15th QSC General Assembly in Delft
We cordially invite you to the 15th General Assembly of the Quantum Software Consortium (QSC), to be held in Delft on 7 May 2026. The scientific programme will be composed by Tim Coopmans (QuTech, TU Delft) and Jonas Helsen (QuSoft, CWI). A variety of presentations will cover topics ranging from mathematics and cryptography to quantum information and experimental quantum optics. The organisation of the event will be overseen by Carla van Asperen and Doutzen Abma.
Speakers who have confirmed:
Alicja Dutkiewicz (QuSoft, CWI) - Ground state energy estimation in the early fault-tolerant era
Scarlett Gauthier (QuTech, TU Delft) - Arqon quantum network architecture and the QIA prototype network
Stefano Polla (QuSoft/HIMS/IvI, UvA) - What do we need to realize the promise of quantum computing in Chemistry?
Scarlett Gauthier (QuTech, TU Delft and the Quantum Internet Alliance (QIA)

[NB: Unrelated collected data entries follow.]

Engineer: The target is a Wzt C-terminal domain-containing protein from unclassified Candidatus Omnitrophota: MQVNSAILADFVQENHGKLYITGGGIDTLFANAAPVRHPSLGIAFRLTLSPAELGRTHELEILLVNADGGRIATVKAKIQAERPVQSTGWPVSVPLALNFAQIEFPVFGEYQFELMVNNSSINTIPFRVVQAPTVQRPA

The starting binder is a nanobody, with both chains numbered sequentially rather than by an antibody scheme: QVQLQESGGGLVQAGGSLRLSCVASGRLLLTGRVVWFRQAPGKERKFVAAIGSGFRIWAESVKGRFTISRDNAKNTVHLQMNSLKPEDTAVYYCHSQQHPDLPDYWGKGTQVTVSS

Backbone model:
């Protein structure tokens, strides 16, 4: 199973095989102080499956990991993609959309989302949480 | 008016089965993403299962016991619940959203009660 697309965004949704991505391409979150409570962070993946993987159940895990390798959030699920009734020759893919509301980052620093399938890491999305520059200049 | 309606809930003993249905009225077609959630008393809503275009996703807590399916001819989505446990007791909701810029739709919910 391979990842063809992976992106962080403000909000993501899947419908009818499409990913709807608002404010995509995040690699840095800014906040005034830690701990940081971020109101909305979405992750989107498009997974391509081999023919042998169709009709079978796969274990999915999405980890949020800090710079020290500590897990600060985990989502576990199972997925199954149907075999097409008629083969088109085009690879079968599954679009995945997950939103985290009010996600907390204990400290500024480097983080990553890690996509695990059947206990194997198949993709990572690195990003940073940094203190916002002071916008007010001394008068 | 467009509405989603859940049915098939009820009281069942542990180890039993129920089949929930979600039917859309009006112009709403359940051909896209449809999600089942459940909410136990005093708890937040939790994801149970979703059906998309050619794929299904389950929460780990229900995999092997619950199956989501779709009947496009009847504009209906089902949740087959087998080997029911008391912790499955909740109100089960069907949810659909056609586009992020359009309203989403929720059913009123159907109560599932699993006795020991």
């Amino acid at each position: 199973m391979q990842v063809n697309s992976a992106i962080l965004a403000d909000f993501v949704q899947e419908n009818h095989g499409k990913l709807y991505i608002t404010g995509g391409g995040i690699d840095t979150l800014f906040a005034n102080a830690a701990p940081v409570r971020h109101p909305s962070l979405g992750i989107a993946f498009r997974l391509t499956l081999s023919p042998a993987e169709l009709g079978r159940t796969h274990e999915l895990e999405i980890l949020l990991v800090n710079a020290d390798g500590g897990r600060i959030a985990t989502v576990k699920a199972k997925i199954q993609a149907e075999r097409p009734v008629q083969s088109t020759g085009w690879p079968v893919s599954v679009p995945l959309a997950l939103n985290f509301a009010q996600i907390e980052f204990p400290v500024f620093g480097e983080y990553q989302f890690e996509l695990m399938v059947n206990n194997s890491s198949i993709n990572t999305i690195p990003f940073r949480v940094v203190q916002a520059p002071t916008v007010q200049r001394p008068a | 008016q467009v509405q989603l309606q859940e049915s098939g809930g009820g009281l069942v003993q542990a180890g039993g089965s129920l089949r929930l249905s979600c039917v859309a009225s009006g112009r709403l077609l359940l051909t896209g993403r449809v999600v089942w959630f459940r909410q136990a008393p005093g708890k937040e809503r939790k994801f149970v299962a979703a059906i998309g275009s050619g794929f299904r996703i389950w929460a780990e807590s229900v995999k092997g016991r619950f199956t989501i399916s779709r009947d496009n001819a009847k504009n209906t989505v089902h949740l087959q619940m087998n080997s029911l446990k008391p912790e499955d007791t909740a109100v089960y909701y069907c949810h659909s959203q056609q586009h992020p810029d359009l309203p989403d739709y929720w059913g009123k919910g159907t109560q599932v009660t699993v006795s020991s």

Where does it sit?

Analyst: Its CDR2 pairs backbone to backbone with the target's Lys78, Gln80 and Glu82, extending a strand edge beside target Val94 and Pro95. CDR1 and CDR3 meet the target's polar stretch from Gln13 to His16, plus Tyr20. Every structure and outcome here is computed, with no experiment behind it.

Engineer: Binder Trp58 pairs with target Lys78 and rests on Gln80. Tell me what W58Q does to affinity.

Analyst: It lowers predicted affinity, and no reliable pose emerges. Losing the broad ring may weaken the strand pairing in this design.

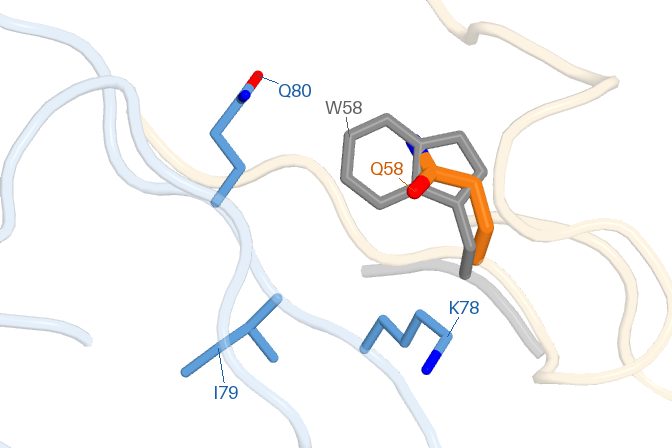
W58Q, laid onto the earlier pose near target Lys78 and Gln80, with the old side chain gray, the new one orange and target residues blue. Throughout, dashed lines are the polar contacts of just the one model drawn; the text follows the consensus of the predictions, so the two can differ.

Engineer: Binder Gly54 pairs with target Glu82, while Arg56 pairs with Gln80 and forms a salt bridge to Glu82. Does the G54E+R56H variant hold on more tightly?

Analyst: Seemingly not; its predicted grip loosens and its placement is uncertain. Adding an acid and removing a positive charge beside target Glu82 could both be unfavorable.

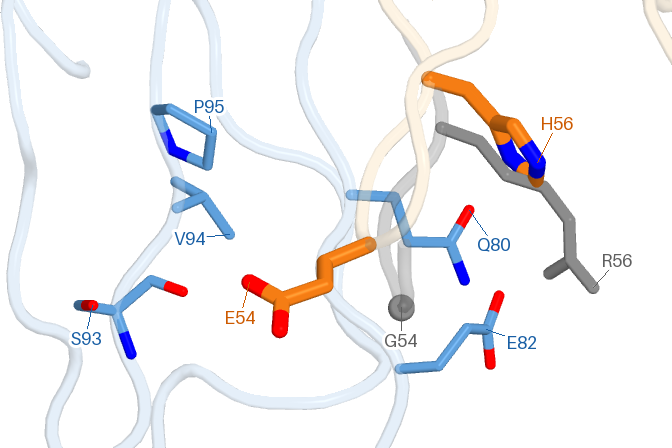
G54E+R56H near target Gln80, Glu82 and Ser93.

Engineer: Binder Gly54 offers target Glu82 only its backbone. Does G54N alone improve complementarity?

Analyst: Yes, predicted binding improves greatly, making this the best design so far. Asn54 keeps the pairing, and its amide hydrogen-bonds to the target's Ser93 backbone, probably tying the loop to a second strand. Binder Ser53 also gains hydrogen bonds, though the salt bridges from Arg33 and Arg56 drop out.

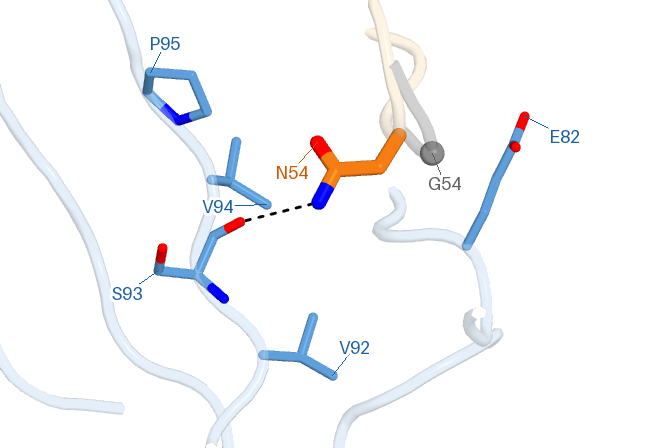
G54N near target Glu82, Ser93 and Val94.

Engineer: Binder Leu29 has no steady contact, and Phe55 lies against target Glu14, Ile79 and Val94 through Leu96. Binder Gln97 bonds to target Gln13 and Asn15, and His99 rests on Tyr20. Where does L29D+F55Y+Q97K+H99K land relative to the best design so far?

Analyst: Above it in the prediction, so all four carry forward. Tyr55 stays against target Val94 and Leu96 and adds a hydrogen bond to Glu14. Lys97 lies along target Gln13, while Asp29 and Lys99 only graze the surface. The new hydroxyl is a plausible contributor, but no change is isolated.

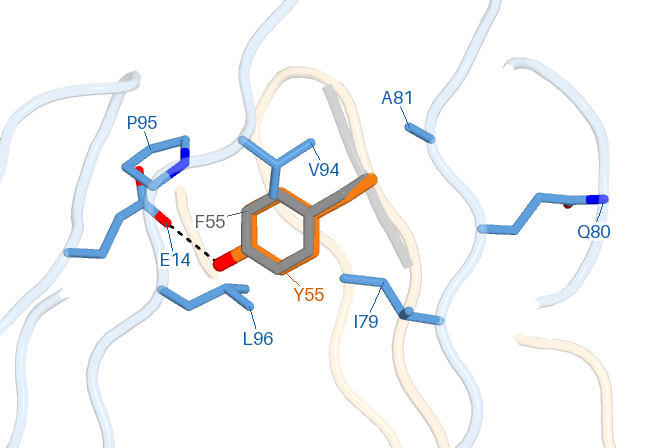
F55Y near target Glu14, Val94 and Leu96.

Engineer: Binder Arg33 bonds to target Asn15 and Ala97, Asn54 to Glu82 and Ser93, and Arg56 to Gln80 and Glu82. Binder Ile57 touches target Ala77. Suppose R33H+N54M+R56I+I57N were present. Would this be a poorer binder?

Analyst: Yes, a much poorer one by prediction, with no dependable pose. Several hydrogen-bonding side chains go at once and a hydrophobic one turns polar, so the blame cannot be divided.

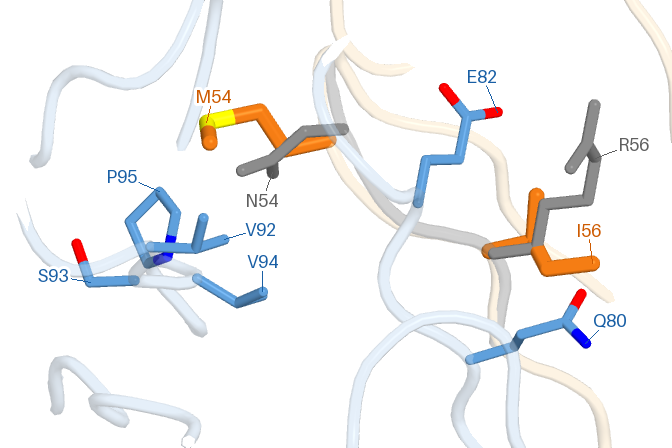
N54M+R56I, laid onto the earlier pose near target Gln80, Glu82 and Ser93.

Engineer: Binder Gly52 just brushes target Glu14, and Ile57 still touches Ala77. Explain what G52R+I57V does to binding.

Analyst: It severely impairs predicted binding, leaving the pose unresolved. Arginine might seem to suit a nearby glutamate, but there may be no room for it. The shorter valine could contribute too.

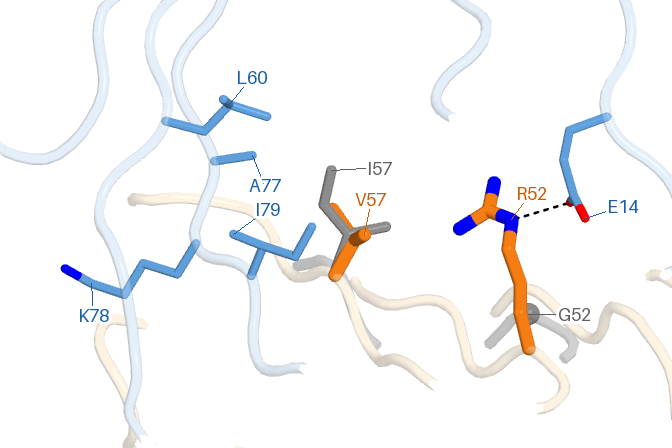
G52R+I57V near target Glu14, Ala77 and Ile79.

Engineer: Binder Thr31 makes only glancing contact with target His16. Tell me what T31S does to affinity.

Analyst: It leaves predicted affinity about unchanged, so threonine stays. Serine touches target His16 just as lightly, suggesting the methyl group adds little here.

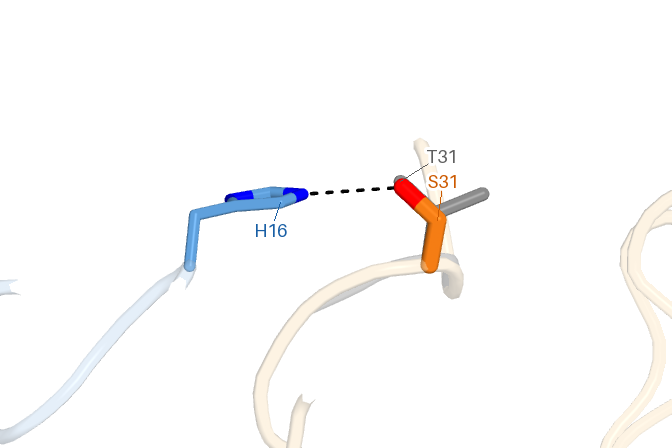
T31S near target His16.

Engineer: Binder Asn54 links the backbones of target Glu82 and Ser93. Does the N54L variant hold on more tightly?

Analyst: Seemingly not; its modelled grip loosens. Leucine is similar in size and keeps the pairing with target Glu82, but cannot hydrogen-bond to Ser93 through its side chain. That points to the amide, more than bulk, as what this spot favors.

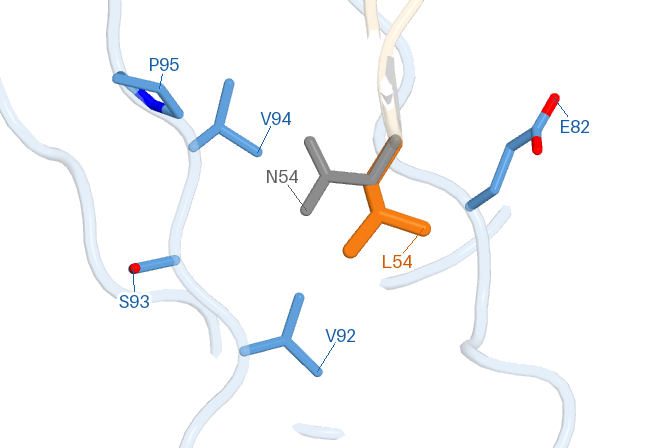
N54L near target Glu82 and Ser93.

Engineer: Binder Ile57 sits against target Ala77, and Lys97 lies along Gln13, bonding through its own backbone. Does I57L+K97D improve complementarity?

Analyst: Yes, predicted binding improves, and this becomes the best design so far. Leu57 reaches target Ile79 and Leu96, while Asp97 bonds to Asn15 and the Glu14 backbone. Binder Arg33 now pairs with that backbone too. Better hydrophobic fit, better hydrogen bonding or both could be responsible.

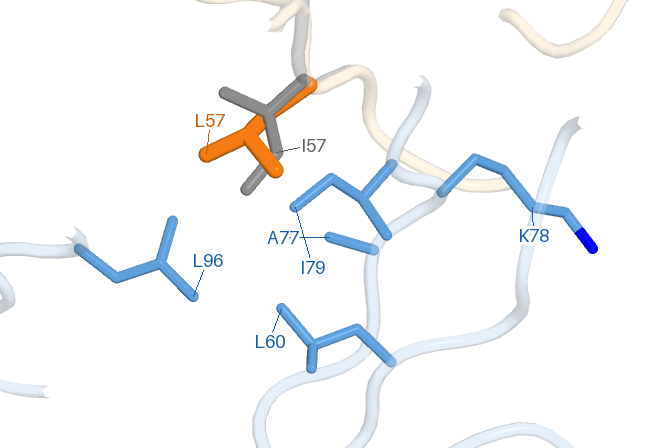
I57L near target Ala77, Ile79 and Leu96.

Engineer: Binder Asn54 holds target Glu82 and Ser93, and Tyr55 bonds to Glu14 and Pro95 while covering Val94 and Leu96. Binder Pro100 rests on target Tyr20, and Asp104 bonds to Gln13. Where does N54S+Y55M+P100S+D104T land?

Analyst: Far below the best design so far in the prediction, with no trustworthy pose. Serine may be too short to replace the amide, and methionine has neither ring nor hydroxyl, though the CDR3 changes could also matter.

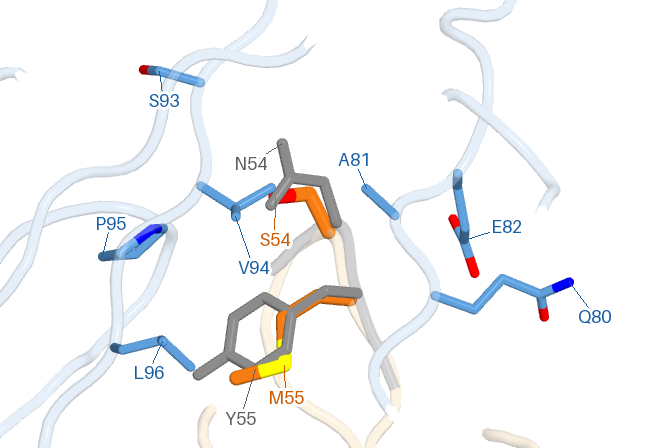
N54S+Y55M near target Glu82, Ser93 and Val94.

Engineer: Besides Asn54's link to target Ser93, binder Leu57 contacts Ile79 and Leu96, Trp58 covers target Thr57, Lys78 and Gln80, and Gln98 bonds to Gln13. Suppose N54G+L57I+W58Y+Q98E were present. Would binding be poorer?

Title: Arqon quantum network architecture and the QIA prototype network
Abstract: A quantum network’s purpose is to enable users to execute applications on end nodes. This requires the network to provide the service of creating entangled links between those nodes. Arqon implements an architecture for centralized control of a quantum network designed to provide reliable service to accepted demands from end nodes. Arqon has been designed against technical considerations that are especially relevant for near-term prototype quantum networks. The Quantum Internet Alliance (QIA) has a mission to demonstrate a full-stack prototype quantum network by the end of the decade, and Arqon will be integrated into its network stack. In this talk I will first introduce QIA and then discuss the design and evaluation of Arqon.
Stefano Polla (QuSoft/HIMS/IvI, UvA)
Title: What do we need to realize the promise of quantum computing in Chemistry?
Abstract: Quantum computing is widely expected to offer advantages for problems rooted in quantum mechanics, with chemistry often cited as a flagship application. Yet turning this promise into scientifically useful tools remains a major challenge. In this talk, I will present two research directions aimed at expanding the practical targets of quantum simulation in computational chemistry: the development of quantum algorithms for molecular dynamics on (early) fault-tolerant devices, and the integration of noisy quantum-generated data into physically-motivated classical machine-learning pipelines for electronic-structure simulations.